Plus, hearing Noel Brown and Ultradavid screaming Bionic Arm mid-commentary was just hype-tastic.
#2: EVO Moment #37 (EVO 2004)
What Happened: Daigo Umehara had many rivals, but none as intense as with Justin Wong. After trading blows, it seemed as if Umehara’s Ken was at a huge disadvantage and on his way to third place. With Wong’s Chun-Li at a quarter life and with one bar of Super Energy to finish him off, it was a no-brainer.

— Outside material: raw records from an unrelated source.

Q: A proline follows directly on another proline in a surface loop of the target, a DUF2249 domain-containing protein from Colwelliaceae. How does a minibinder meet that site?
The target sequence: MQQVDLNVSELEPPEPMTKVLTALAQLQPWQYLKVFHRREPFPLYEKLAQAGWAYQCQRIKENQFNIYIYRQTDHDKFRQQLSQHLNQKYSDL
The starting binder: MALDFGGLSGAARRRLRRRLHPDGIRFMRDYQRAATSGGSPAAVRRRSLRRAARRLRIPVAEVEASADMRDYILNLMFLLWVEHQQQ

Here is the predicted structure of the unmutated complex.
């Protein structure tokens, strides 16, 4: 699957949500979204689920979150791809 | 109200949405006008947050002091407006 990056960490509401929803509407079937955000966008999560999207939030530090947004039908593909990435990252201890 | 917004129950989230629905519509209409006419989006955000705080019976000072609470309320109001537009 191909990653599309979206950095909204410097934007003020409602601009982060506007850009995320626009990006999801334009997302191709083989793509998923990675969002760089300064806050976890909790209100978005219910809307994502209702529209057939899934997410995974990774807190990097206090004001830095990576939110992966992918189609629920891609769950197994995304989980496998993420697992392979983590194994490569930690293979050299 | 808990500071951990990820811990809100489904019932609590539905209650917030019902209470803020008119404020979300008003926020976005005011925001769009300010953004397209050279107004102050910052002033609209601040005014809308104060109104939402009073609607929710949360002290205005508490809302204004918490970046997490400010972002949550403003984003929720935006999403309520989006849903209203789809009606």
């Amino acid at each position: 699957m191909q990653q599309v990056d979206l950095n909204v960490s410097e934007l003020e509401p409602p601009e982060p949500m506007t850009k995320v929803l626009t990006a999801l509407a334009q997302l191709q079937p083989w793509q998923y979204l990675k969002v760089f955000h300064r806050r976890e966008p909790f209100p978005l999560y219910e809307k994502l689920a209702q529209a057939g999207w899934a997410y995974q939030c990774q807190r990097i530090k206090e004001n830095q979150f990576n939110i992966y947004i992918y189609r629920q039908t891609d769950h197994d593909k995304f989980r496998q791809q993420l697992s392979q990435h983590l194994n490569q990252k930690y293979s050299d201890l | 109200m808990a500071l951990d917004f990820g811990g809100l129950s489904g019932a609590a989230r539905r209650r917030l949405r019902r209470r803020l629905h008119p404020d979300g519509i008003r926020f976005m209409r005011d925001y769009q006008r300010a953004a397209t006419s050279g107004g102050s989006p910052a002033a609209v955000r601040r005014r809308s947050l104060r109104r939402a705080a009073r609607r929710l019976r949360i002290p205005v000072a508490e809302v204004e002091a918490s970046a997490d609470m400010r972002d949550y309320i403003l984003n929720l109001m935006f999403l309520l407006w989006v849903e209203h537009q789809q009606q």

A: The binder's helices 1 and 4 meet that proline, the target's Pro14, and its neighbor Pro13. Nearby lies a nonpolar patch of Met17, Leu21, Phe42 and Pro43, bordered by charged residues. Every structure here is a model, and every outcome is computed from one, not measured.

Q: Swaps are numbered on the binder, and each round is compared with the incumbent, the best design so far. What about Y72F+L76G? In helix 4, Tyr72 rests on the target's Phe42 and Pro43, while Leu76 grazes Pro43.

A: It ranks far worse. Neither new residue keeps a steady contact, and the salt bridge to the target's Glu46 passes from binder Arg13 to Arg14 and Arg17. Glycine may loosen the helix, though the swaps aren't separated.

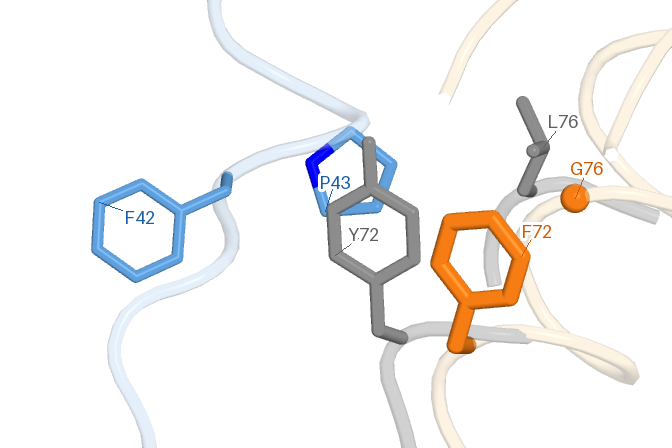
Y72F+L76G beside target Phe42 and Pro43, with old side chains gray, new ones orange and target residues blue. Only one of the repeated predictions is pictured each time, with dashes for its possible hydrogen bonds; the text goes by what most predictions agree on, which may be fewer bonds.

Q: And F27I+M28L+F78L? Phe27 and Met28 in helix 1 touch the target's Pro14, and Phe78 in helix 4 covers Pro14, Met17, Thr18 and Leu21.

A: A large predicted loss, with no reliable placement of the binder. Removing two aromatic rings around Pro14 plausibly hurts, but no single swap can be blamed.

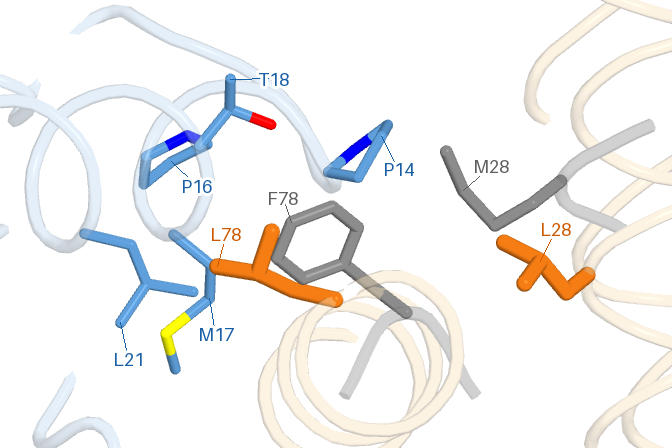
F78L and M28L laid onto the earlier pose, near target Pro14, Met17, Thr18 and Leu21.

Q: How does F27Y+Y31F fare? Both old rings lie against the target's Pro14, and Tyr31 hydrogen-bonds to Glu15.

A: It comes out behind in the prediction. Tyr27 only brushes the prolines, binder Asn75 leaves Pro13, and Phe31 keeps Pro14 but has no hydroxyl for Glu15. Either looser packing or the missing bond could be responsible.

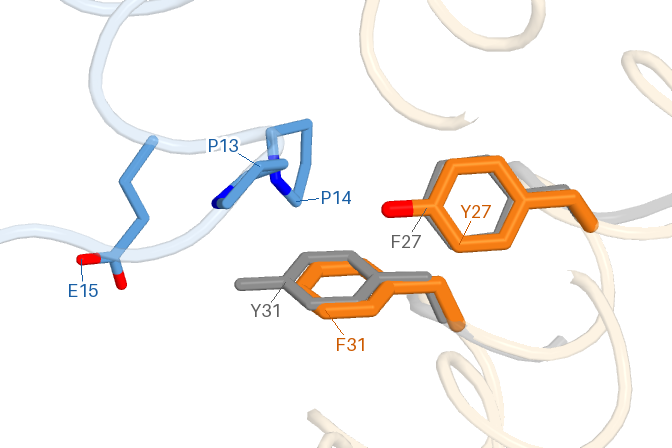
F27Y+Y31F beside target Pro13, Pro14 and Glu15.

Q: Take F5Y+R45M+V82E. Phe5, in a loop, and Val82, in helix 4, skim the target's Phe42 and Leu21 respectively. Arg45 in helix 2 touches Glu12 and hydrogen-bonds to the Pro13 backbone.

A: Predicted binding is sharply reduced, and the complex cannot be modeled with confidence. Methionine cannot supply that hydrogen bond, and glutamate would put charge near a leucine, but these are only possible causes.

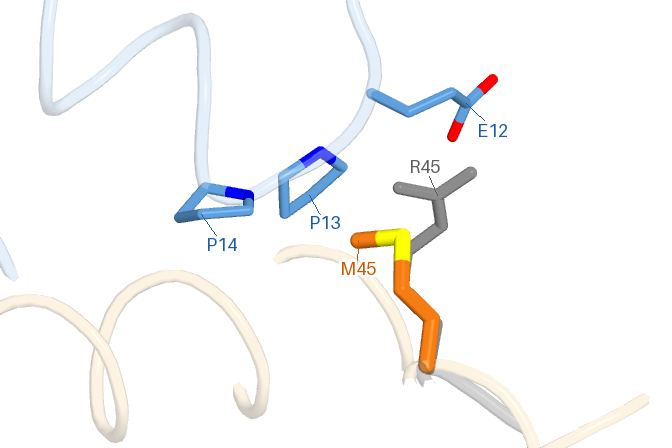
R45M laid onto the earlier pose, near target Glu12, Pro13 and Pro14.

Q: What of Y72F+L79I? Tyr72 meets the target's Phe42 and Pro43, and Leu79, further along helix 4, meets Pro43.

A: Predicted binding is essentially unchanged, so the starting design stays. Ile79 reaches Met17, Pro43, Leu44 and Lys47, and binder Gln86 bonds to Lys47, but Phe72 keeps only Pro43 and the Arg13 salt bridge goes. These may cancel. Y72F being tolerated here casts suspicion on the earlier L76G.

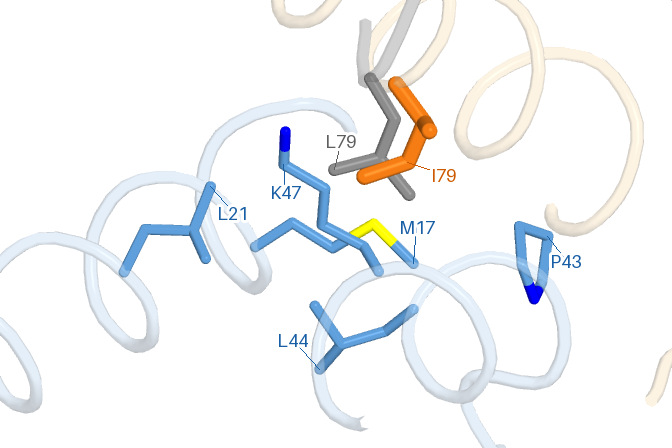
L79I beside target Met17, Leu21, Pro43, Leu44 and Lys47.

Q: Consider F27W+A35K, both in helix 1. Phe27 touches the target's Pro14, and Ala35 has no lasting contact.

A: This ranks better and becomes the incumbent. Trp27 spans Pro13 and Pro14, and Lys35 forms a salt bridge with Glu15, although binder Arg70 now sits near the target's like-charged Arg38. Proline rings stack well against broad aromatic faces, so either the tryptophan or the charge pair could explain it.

The thing is, Street Fighter III had a parry system where any move that’s parried will not make you take damage and put you in a slight frame advantage. Yes, that includes hits from Super Moves. When Wong went for the offensive, Umehara parried each single blow from Chun-Li’s Super, and then proceeded to finish off a stunned Wong with his own offensive.
Why It Mattered: Because your fight does not need to be the last one in a tournament to be remembered. Sometimes an ace in the hole is all you need.

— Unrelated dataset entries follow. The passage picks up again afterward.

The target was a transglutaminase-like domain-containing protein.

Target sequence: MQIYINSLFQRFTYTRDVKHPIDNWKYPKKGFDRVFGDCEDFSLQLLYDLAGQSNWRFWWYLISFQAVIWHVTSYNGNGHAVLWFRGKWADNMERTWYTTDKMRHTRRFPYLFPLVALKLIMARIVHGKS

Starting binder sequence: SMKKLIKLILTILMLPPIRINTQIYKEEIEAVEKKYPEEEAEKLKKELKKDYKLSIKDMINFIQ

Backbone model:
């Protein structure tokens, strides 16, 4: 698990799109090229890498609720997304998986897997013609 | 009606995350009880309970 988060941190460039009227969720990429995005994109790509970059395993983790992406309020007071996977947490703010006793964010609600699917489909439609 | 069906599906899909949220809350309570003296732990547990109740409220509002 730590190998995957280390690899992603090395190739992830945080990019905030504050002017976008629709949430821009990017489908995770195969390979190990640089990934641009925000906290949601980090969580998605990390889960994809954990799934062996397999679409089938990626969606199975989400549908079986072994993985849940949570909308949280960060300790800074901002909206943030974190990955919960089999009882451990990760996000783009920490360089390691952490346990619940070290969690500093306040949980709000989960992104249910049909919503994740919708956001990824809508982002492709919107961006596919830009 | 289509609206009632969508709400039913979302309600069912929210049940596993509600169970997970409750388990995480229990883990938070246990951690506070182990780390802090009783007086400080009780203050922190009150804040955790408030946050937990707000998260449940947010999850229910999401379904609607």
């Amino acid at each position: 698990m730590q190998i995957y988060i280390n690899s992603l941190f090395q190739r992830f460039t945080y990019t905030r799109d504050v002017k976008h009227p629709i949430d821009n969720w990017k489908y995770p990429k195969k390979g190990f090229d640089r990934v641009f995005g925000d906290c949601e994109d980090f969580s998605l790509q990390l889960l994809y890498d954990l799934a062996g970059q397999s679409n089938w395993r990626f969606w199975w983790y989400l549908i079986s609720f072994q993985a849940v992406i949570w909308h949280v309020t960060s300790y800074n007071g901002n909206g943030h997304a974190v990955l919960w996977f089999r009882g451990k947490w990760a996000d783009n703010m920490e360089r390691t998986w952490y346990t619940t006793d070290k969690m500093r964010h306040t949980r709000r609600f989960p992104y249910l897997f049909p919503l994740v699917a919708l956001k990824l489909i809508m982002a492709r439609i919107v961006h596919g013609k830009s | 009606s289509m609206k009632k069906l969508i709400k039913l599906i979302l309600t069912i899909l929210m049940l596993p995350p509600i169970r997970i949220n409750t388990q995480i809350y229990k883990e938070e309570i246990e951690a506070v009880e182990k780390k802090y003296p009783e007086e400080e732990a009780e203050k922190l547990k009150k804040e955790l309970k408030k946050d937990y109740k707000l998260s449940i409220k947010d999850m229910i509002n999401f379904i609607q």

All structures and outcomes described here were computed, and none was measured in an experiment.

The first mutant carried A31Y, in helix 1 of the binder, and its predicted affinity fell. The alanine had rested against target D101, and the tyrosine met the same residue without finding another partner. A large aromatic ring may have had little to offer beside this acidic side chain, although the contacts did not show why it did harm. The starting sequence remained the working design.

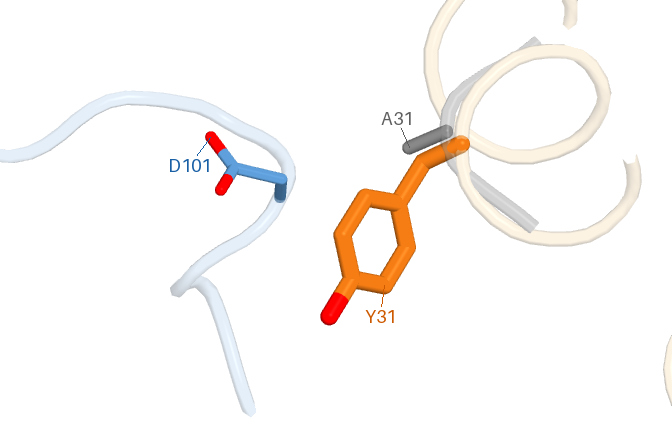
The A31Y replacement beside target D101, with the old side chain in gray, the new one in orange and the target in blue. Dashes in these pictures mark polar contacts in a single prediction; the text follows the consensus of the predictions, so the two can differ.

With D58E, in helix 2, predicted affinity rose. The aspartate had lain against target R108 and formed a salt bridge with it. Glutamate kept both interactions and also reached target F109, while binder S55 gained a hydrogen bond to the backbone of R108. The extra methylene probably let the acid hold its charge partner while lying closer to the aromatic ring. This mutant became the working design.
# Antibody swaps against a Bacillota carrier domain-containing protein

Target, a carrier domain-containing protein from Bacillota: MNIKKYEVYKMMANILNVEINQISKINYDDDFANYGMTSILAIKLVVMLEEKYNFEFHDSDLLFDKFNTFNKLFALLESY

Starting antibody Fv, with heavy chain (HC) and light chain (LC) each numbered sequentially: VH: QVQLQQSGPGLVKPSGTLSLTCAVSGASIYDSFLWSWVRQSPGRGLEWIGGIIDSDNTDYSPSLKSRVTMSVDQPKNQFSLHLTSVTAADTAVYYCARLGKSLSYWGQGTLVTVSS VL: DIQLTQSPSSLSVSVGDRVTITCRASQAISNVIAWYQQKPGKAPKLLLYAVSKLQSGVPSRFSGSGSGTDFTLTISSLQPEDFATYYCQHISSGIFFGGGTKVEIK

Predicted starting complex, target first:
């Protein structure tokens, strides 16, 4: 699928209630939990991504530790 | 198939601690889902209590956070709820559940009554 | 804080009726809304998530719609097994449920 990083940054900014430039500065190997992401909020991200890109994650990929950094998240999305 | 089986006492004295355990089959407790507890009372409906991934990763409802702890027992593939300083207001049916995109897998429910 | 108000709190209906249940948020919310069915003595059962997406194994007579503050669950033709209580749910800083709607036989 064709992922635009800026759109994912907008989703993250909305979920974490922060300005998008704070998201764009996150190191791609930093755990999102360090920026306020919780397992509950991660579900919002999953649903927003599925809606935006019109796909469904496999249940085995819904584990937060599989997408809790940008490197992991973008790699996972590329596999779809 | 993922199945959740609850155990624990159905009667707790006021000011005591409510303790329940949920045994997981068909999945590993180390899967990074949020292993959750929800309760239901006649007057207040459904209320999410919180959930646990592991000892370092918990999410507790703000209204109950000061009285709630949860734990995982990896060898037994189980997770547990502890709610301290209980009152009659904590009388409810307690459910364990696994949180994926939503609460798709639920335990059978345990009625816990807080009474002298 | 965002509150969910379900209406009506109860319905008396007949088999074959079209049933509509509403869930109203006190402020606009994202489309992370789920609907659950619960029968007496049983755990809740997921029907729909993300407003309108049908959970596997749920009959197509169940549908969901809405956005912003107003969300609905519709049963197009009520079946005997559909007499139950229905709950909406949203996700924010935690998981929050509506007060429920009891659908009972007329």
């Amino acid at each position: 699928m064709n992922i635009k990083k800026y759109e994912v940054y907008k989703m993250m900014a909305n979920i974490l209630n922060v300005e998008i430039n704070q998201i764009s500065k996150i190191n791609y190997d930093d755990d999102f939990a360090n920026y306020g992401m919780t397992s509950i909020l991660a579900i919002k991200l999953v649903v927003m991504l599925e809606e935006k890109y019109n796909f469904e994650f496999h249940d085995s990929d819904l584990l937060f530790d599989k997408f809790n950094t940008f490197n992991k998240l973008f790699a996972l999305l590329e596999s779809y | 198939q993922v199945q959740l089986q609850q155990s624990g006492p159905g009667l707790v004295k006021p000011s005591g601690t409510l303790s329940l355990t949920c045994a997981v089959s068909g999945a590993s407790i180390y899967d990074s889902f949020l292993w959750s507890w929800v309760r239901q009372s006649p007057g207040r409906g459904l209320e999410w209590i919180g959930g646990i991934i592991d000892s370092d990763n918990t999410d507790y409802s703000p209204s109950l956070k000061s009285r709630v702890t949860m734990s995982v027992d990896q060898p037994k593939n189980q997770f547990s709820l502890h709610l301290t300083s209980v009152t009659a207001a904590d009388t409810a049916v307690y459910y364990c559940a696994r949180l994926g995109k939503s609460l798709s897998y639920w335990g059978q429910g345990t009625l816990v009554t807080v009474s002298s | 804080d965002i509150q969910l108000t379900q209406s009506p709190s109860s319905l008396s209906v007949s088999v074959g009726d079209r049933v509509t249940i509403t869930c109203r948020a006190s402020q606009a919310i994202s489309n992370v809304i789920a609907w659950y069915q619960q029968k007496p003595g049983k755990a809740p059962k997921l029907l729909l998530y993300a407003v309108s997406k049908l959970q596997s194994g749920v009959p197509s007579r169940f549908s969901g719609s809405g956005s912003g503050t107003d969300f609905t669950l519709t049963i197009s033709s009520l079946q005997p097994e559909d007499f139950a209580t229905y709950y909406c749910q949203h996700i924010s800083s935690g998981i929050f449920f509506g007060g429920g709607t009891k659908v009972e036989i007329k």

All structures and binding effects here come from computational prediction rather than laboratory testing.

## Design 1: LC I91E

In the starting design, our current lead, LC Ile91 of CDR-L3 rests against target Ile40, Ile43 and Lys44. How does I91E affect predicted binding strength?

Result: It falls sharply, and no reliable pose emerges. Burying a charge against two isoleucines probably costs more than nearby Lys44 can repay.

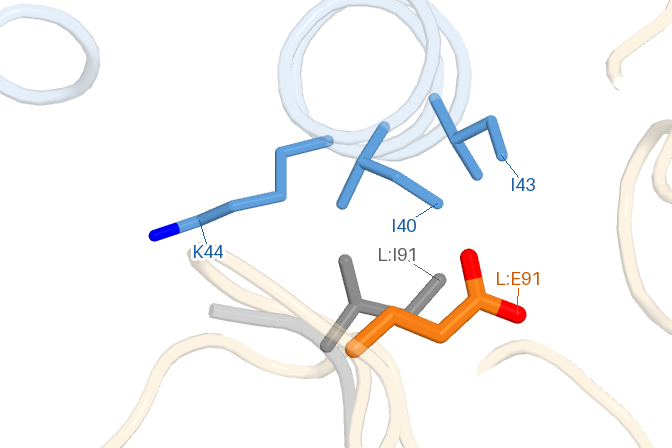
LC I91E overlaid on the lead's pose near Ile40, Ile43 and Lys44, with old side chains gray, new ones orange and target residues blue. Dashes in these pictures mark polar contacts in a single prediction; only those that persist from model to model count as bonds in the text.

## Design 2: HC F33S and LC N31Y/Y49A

With one man at the brink of death making a comeback thanks to years of learning the game’s advanced technique and a little confidence, Daigo’s well-deserved win is what makes him a force to be reckoned with.
#1: Singapore headlines EVO 2013
What Happened: In EVO 2012, Street Fighter IV pro, Xian was placed in a bracket full of killers. Naturally, he and his group of Singaporean pro gamers did not make it that far save for one player who placed second in SoulCalibur V.
This made Xian reflect upon himself, travel around the world from Japan to the US to play against the best, and jump in again in EVO 2013. It was no easy feat battling killers like Naoto “Sako” Sako and Seon-Woo “Infiltration” Lee in the top eight, but Xian’s mastery of the most complex character in the game helped him earn his Championship for EVO that year.
Why It Mattered: From Xian’s humble tournament beginnings in 2008, to winning EVO 2013 and continuing to put Singapore on the global eSports map, his journey has been a bumpy one, and an inspiring one.
Southeast Asians can feel proud knowing that with enough determination and dedication, the fighting game pros here can hold their own against what the rest of the world throws at us.